Disability
Healthcare
Documentary Film-making
Women’s Issues
The Role of Media
Peace and Justice
Bonnie Sherr Klein began her career as a freelance documentary filmmaker in New York in the 1960's after obtaining an MA in Communications at Stanford University. She immigrated to Canada in 1967, and began a long career of activist filmmaking with the National Film Board of Canada, where she was a key member of the innovative Challenge for Change Programme and later the historic women's unit, Studio D. Her award-winning films include the series Organizing For Change: The Alinsky Approach; VTR-ST. Jacques (the first experiment in community video); Speaking Our Peace: A Film about Women, Peace, and Power; and the infamous theatrical feature documentary Not a Love Story: A Film about Pornography.

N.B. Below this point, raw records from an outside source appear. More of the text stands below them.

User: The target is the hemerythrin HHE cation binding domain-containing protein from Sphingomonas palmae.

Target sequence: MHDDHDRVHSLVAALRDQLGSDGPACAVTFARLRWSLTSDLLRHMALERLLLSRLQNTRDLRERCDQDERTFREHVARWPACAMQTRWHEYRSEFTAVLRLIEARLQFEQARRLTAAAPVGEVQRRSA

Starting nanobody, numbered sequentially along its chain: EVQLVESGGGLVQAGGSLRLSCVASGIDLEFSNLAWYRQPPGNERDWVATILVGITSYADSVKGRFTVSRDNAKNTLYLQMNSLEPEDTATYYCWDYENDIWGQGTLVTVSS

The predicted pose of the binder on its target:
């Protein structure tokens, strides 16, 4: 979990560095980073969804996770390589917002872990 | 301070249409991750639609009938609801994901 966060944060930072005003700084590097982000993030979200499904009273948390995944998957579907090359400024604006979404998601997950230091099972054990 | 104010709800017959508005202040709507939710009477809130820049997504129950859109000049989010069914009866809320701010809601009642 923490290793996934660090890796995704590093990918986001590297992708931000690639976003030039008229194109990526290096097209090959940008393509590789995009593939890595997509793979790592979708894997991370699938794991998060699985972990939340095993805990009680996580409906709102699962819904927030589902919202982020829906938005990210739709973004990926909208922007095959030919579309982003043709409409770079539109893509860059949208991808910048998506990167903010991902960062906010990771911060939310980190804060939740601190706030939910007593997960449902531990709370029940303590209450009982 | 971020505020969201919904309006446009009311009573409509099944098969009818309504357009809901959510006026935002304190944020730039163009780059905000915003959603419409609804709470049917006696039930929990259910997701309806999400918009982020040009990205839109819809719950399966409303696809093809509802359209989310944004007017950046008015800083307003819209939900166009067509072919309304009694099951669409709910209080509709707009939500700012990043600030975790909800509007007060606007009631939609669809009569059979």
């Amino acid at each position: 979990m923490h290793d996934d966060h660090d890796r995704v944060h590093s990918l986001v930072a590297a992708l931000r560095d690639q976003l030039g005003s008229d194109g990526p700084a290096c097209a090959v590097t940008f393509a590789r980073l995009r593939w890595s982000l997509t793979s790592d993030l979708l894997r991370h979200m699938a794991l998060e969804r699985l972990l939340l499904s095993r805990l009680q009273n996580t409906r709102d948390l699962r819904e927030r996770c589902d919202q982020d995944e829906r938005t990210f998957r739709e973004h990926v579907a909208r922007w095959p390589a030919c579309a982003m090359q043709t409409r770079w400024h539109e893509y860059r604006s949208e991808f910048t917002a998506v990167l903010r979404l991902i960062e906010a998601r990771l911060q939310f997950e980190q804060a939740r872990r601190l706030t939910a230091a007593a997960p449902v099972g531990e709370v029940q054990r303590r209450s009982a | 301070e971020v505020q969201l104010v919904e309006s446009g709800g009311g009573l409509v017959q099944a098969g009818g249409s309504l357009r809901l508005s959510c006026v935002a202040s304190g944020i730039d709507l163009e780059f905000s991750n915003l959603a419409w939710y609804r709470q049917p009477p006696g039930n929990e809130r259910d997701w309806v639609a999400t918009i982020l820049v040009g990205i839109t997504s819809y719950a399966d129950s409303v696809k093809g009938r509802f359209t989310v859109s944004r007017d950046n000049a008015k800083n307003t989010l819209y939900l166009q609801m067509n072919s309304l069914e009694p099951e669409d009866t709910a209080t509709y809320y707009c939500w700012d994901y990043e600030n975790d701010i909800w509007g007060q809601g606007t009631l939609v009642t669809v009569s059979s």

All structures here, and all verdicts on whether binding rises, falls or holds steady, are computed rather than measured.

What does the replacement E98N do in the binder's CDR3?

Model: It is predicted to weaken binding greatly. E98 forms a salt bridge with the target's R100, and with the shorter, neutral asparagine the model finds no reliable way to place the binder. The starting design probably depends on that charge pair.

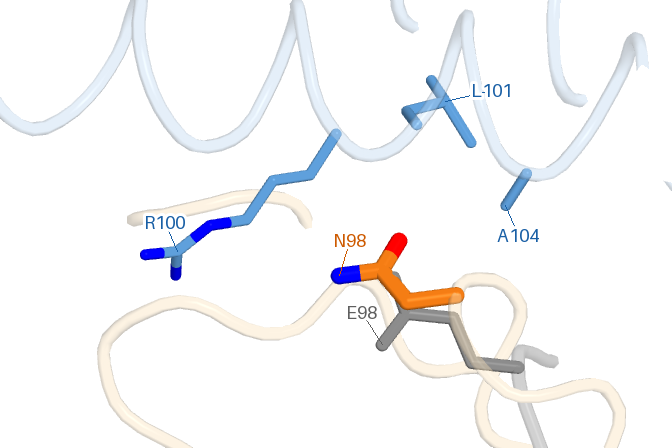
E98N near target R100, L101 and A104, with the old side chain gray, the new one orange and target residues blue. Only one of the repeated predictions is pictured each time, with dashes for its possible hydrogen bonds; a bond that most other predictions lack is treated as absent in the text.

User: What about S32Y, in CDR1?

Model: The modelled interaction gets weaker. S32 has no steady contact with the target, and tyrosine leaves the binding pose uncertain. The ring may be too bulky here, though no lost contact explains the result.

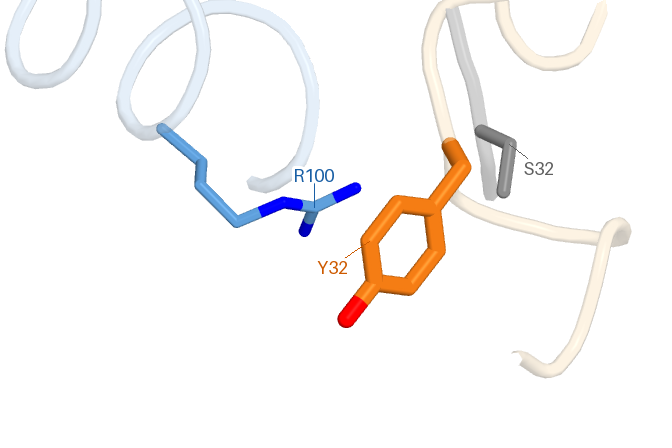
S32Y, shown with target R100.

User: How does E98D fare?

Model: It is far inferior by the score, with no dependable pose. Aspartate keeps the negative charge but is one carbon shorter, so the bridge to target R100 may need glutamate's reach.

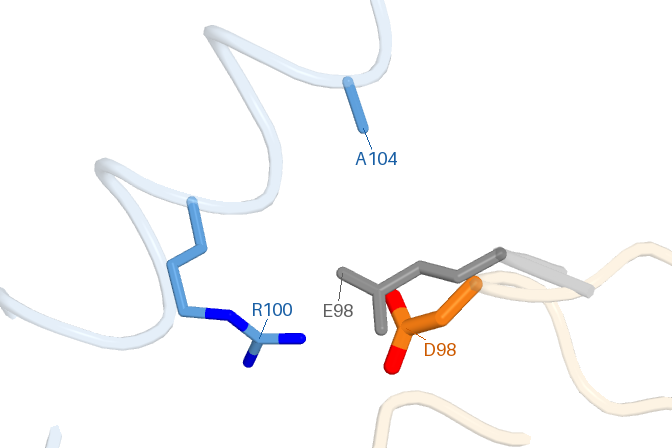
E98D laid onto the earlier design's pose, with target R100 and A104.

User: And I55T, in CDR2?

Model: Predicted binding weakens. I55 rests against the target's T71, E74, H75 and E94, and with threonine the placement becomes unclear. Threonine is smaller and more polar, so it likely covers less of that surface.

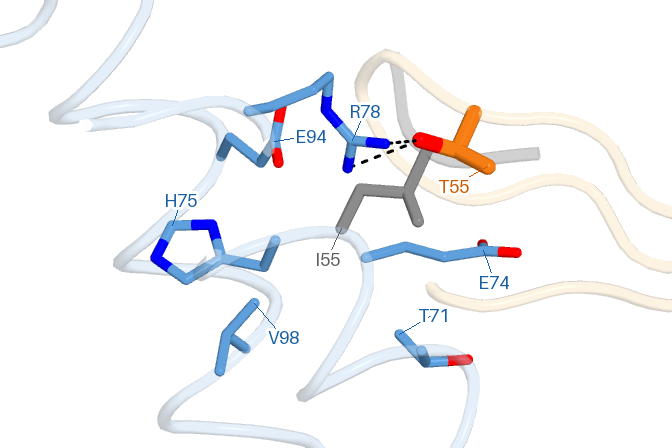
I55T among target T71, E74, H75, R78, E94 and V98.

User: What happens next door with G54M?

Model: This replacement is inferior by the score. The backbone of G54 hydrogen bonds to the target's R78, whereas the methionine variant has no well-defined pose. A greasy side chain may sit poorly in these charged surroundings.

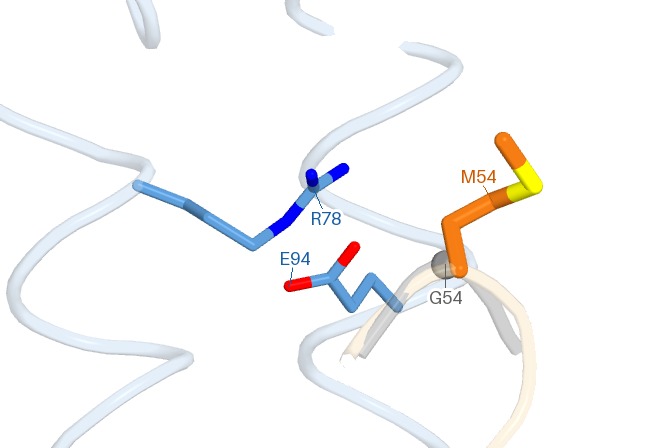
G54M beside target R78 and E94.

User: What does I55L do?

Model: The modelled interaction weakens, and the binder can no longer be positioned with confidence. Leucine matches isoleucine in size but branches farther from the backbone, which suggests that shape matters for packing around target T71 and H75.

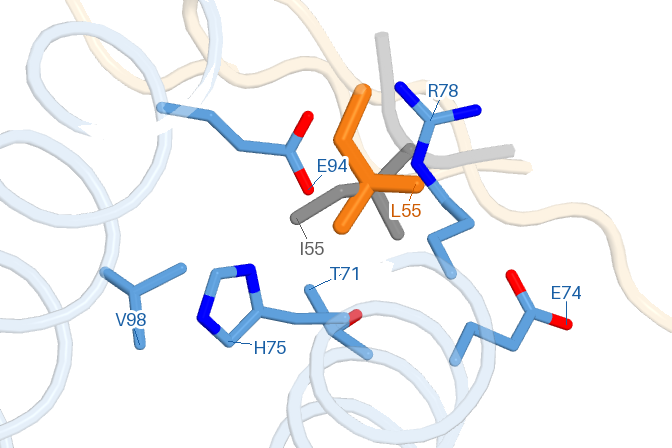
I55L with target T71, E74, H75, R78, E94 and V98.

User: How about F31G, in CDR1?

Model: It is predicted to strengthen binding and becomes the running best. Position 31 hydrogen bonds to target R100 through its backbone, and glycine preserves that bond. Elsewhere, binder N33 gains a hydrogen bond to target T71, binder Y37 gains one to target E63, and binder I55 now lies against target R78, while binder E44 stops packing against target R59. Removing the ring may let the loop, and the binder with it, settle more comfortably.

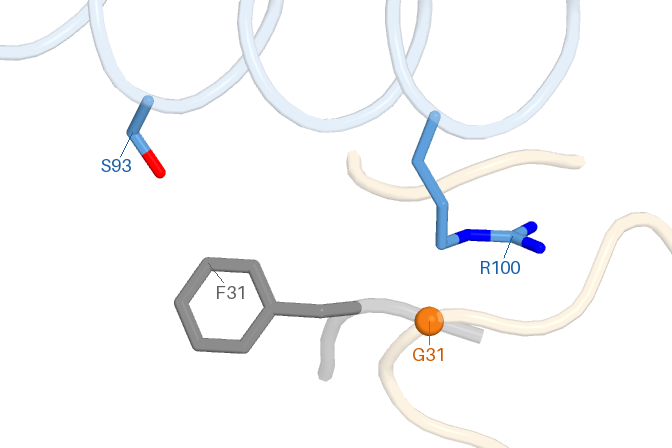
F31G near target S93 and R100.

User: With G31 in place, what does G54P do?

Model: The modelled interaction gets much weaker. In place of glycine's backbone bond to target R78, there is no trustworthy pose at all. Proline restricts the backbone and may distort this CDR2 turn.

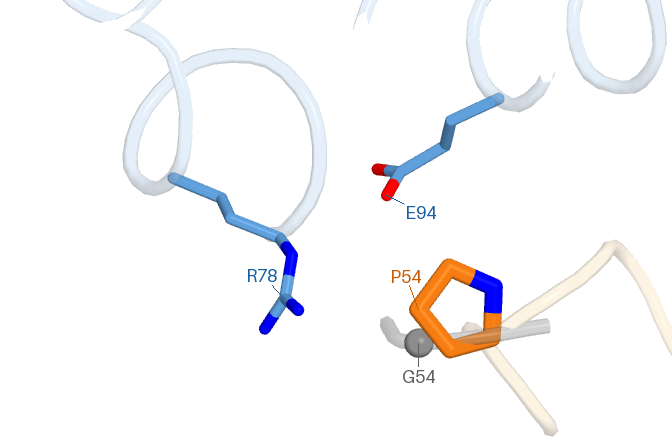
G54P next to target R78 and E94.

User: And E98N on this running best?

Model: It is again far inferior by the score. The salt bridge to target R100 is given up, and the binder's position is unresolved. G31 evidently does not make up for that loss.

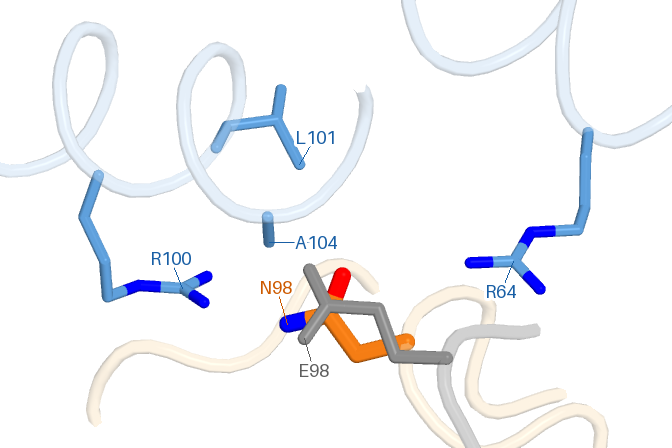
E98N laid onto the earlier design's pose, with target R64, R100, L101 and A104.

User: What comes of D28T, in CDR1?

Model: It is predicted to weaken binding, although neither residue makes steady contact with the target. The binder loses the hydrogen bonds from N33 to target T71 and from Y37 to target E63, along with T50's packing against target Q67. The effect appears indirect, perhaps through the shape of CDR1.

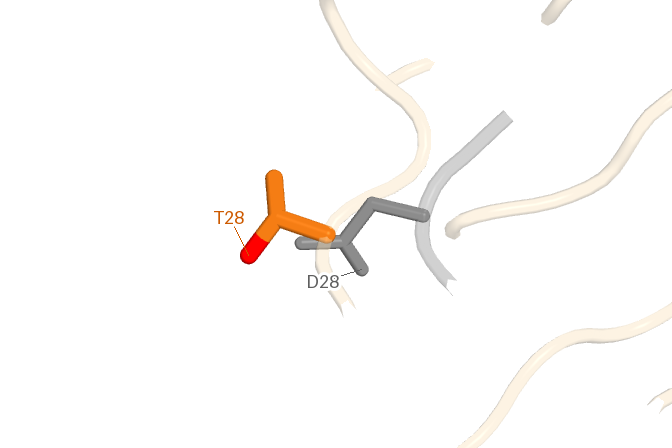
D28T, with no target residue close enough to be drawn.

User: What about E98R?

In 1987, at the age of 46, Bonnie had a catastrophic stroke caused by a congenital malformation in her brainstem. She became locked-in, quadriplegic, respirator-dependent, and experienced panic attacks. She spent more than six months in hospital, and another three years in formal rehabilitation. Bonnie now walks short distances with two forearm crutches, and moves through the world on Gladys, her motorized scooter, or a low-slung red tricycle.

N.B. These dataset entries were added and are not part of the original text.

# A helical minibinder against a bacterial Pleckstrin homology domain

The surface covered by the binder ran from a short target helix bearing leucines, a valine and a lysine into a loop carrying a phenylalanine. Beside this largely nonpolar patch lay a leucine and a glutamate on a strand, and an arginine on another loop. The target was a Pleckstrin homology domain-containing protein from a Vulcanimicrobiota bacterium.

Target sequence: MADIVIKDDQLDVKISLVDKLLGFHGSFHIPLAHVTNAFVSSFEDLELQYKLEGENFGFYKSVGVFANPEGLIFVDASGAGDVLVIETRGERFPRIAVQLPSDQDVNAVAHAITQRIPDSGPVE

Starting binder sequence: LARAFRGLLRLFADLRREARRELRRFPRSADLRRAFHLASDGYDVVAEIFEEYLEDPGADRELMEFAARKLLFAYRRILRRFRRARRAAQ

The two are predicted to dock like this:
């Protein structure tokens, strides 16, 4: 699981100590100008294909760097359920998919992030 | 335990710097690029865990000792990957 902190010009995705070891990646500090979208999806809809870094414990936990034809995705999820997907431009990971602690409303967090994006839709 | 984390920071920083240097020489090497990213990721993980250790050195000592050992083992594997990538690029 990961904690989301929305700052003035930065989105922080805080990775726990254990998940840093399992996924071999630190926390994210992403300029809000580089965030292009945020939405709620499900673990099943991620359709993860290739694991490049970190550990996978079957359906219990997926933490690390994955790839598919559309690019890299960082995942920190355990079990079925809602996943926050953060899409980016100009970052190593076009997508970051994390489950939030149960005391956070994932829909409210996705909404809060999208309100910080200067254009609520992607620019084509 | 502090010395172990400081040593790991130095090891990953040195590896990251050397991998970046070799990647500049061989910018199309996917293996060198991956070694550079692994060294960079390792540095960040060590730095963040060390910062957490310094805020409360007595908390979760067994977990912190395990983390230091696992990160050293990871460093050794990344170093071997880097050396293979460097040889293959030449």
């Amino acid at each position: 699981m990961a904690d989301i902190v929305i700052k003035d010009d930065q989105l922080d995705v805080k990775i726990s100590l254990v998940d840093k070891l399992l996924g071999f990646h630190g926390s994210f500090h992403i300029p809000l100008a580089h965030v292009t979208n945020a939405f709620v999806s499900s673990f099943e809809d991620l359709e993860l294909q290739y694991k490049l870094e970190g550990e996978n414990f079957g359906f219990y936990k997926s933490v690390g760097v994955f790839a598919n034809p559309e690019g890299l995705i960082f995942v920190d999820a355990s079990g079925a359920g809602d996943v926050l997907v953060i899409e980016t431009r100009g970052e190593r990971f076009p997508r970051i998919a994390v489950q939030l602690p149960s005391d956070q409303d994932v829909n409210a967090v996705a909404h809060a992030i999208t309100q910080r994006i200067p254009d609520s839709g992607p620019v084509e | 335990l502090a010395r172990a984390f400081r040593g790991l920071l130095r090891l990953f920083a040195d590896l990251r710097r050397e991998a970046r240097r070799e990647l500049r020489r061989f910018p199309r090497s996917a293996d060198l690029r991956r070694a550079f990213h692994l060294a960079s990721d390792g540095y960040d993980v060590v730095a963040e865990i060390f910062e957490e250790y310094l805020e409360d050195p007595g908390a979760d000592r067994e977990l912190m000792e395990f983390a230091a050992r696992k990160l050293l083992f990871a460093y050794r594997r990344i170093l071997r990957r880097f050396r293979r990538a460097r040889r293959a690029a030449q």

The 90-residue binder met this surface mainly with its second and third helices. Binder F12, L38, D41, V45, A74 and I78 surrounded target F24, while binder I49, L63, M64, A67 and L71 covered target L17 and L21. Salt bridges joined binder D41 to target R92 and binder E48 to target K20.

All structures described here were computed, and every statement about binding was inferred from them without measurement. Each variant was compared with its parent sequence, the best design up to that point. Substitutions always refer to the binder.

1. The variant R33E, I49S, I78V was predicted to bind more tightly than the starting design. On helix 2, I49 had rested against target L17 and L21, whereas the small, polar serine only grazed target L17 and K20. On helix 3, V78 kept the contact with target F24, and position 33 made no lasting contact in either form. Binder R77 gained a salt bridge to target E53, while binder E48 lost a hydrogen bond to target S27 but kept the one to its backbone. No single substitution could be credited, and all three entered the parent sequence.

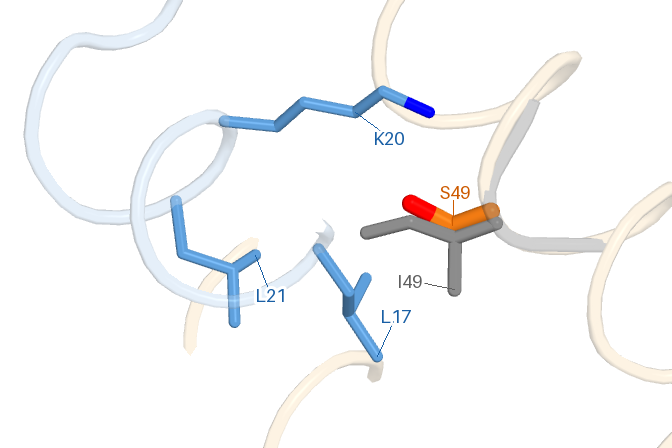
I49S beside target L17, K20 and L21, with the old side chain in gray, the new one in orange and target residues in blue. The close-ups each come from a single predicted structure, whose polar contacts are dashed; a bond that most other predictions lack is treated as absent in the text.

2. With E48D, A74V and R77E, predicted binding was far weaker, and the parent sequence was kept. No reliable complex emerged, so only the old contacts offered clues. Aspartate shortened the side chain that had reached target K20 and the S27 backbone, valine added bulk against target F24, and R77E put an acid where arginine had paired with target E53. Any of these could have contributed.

When she recognized that people's curiosity was borne of their personal fear of disability, Bonnie created several CBC radio features based on the intimate journals of her stroke experience. She then wrote the best-seller Slow Dance: A Story of Stroke, Love, and Disability,in collaboration with Persimmon Blackbridge.
Bonnie's life with disability is informed and enriched by the movement for disability rights. Ever a believer in the power of art to change people's lives, she co-founded the Society for Disability Arts and Culture, which produced Canada's landmark KickstART! Festivals of Disability Art and Culture.
Bonnie returned to filmmaking and the NFB 17 years after her stroke to make Shameless: The Art of Disability, a collaborative and intimate film about 5 disability artists who challenge the stereotype of disability as tragedy.
Bonnie has received numerous awards, including an honorary Doctor of Laws; the Governor-General's Persons Award; the Crystal Special Jury Award; and the YWCA Women of Distinction Award. She and Michael live on the Sunshine Coast and Vancouver. They have two children, Seth and Naomi, and one grandchild, Zoe Anne Klein-Johnson.
Client Testimonial:
"Bonnie is a truly remarkable woman. She has an incredible presence in front of a group, whether she is telling her story to the students or introducing her film to an audience. She is smart, funny, charming and eloquent. She is knowledgeable and professional yet moves her audience in a most powerful way. She is able to convey the physical and emotional difficulties that she endured and describe her slow but amazing recovery, against all odds, with warmth, humor, insight and strength. She helps the medical students understand that a patient, whatever the level of illness or disability, is a person and should not be treated as an object or an illness or a case. She helps them understand the pitfalls of giving a hopeless prognosis to a patient. After being told that after a year or two there could be no further improvement in her motor function, Bonnie talks about her progress year by year, which continued for more than 10 years."